Abstract
The significance of mucins in cancers has led to the development of novel biomarkers and therapeutic agents against cancers. Despite significant advances in the understanding of mucins, systemic investigations into the role of mucins in cancer biology focusing particularly on the histological subtypes and stages, along with other variables, are yet to be carried out to discover potential novel functions and cancer-specific roles. Here, we investigated 11 mucin expressing cancers for DNA mutations, mRNA expression, copy number, methylation, and the impacts these genomic features may have on patient survival by utilizing The Cancer Genome Atlas dataset. We demonstrate that mucin DNA mutations have a significant rate, pattern, and impact on cancer patient survival depending on the tissue of origin. This includes a frequent T112P mutation in MUC1 that is seen in half of the pancreatic MUC1 mutations, as well as being present in other cancers. We also observed a very frequent MUC4 mutation at H4205, which correlated with survival outcomes in patients. Furthermore, we observed significant alterations in mucin mRNA expression in multiple tumor types. Our results demonstrate de novo expression of certain mucins in cancer tissues, including MUC21 in colorectal cancers. We observed a general decrease in promoter methylation for mucins, which correlated with decreased expression of many genes, such as MUC15 in kidney cancers. Lastly, several mucin gene loci demonstrated copy number increase in multiple histological subtypes. Thus, our study presents a comprehensive analysis of genomic alterations in mucins and their corresponding roles in cancer progression.
Highlights
Mucin-based biomarkers have been utilized in clinic for multiple cancers, highlighting the functional significance of mucins in cancer [1, 2]

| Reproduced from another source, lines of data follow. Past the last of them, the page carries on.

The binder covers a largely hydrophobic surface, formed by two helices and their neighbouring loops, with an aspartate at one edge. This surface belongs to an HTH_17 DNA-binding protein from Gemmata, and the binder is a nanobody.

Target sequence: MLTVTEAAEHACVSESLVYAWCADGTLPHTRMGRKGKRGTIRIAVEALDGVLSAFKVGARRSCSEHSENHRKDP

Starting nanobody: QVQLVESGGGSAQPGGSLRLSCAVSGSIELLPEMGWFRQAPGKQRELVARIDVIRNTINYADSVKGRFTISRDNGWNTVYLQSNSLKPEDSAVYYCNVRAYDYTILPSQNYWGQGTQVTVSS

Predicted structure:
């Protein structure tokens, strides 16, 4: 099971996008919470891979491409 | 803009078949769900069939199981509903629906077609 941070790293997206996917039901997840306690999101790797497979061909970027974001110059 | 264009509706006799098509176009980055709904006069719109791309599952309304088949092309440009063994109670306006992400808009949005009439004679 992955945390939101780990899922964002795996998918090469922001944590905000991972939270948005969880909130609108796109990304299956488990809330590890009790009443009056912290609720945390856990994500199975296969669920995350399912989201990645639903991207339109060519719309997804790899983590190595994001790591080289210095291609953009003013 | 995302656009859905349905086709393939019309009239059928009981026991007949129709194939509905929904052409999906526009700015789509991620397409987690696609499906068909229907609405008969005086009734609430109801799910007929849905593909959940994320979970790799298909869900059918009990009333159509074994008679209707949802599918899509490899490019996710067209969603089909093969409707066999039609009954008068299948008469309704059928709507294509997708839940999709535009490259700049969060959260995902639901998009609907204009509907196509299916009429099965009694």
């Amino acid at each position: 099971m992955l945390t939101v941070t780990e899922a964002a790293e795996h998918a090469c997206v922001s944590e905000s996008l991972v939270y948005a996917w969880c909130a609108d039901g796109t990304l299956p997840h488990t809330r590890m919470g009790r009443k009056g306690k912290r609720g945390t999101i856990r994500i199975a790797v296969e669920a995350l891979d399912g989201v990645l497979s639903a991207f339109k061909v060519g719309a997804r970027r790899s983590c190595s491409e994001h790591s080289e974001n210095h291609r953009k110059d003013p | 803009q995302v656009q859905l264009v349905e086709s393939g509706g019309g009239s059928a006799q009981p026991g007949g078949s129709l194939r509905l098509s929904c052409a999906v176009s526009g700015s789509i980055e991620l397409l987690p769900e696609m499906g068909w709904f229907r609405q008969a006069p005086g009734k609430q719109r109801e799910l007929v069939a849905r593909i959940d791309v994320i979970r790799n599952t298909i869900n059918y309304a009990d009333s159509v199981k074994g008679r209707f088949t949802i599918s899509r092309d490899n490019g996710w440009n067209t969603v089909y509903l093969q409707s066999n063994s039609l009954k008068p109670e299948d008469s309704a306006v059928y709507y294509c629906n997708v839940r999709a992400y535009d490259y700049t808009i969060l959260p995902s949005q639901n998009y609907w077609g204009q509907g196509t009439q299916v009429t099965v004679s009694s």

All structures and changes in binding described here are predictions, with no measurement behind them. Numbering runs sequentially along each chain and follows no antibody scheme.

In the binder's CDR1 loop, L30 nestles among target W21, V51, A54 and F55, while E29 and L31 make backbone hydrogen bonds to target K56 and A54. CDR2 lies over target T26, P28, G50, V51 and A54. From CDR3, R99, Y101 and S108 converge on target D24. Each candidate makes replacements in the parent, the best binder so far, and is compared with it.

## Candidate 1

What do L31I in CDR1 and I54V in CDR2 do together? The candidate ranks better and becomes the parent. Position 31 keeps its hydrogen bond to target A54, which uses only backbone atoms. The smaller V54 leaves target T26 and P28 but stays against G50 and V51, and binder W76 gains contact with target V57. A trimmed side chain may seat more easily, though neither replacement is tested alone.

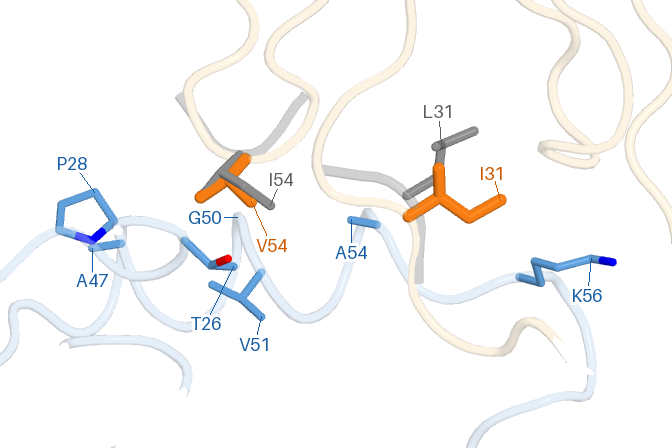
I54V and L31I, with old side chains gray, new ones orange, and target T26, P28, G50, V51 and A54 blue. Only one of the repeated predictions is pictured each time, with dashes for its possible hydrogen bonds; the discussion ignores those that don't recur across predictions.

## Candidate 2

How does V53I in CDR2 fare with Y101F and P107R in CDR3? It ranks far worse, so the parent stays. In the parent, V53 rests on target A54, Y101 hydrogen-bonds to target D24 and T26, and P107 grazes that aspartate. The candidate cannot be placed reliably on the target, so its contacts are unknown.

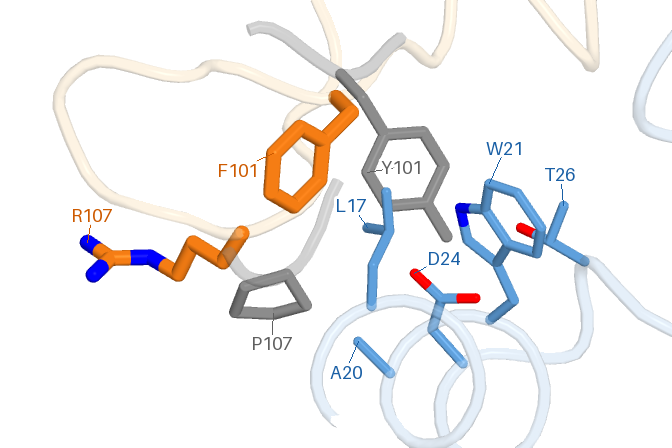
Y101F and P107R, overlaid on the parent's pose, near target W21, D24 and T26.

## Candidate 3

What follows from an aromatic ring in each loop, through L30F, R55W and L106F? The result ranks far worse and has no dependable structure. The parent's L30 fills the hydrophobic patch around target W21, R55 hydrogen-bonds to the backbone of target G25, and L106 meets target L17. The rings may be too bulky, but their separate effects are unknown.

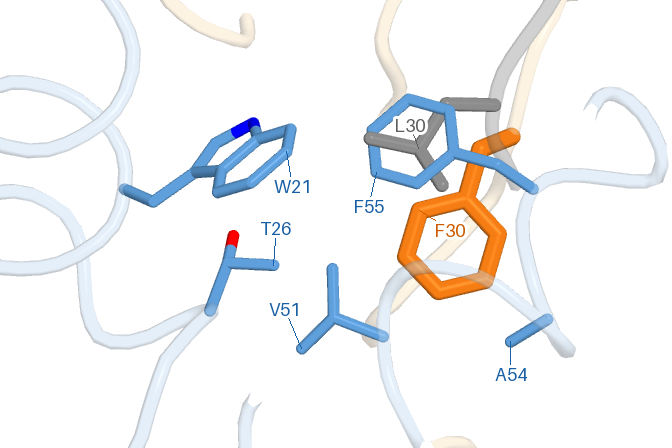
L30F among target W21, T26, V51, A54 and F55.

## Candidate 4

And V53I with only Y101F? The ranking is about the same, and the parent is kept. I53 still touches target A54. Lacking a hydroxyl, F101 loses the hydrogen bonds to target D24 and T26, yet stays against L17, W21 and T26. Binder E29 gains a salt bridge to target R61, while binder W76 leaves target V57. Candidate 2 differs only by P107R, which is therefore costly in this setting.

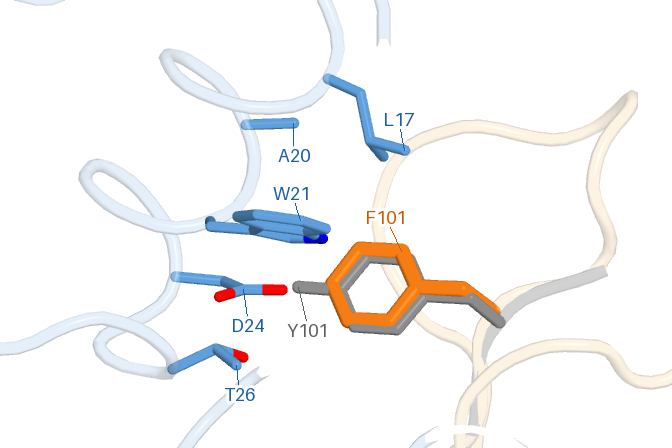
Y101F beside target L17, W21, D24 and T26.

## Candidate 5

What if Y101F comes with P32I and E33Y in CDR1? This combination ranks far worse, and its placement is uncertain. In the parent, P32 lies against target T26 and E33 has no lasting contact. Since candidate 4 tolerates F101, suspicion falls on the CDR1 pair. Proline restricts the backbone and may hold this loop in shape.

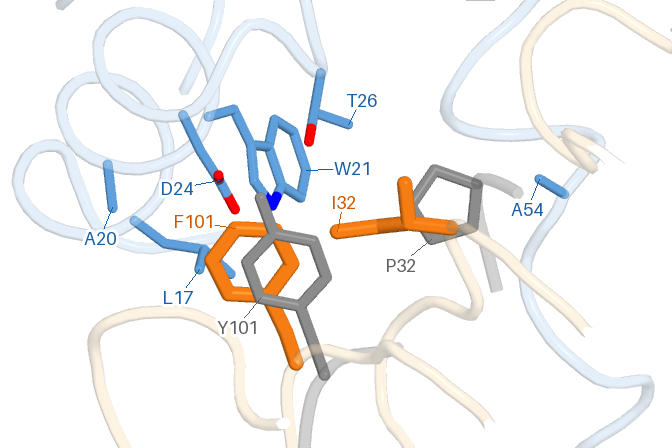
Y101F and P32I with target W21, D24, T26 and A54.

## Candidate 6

Considering the significant roles played by mucins in cancer biology and patient survival, it is imperative to investigate the role of the multiple mucins across cancers
The results presented here highlight existing as well as new features, which may serve as potential targets in their respective histological subtypes where cancers are suggested to be utilizing mucin function
Summary
Mucin-based biomarkers have been utilized in clinic for multiple cancers, highlighting the functional significance of mucins in cancer [1, 2]. MUC1, the most studied mucin that is involved in the pathogenesis of the multiple cancer types, serves as a scaffold, a signaling adaptor, a transcriptional co-activator, and a metabolic and immune regulator [7, 8]. It triggers intracellular signaling, leading to transcriptional changes in the nucleus, in response to alterations in the extracellular microenvironment of the tumor cells [8, 9]. MUC13 is another transmembrane mucin that negatively impacts ovarian cancer patient survival, observed to have roles in increasing cancer cell motility and proliferation [10]. Contrary to these cancer-promoting mucins, MUC2 interacts with inflammatory pathways and helps protect against tumor development [10]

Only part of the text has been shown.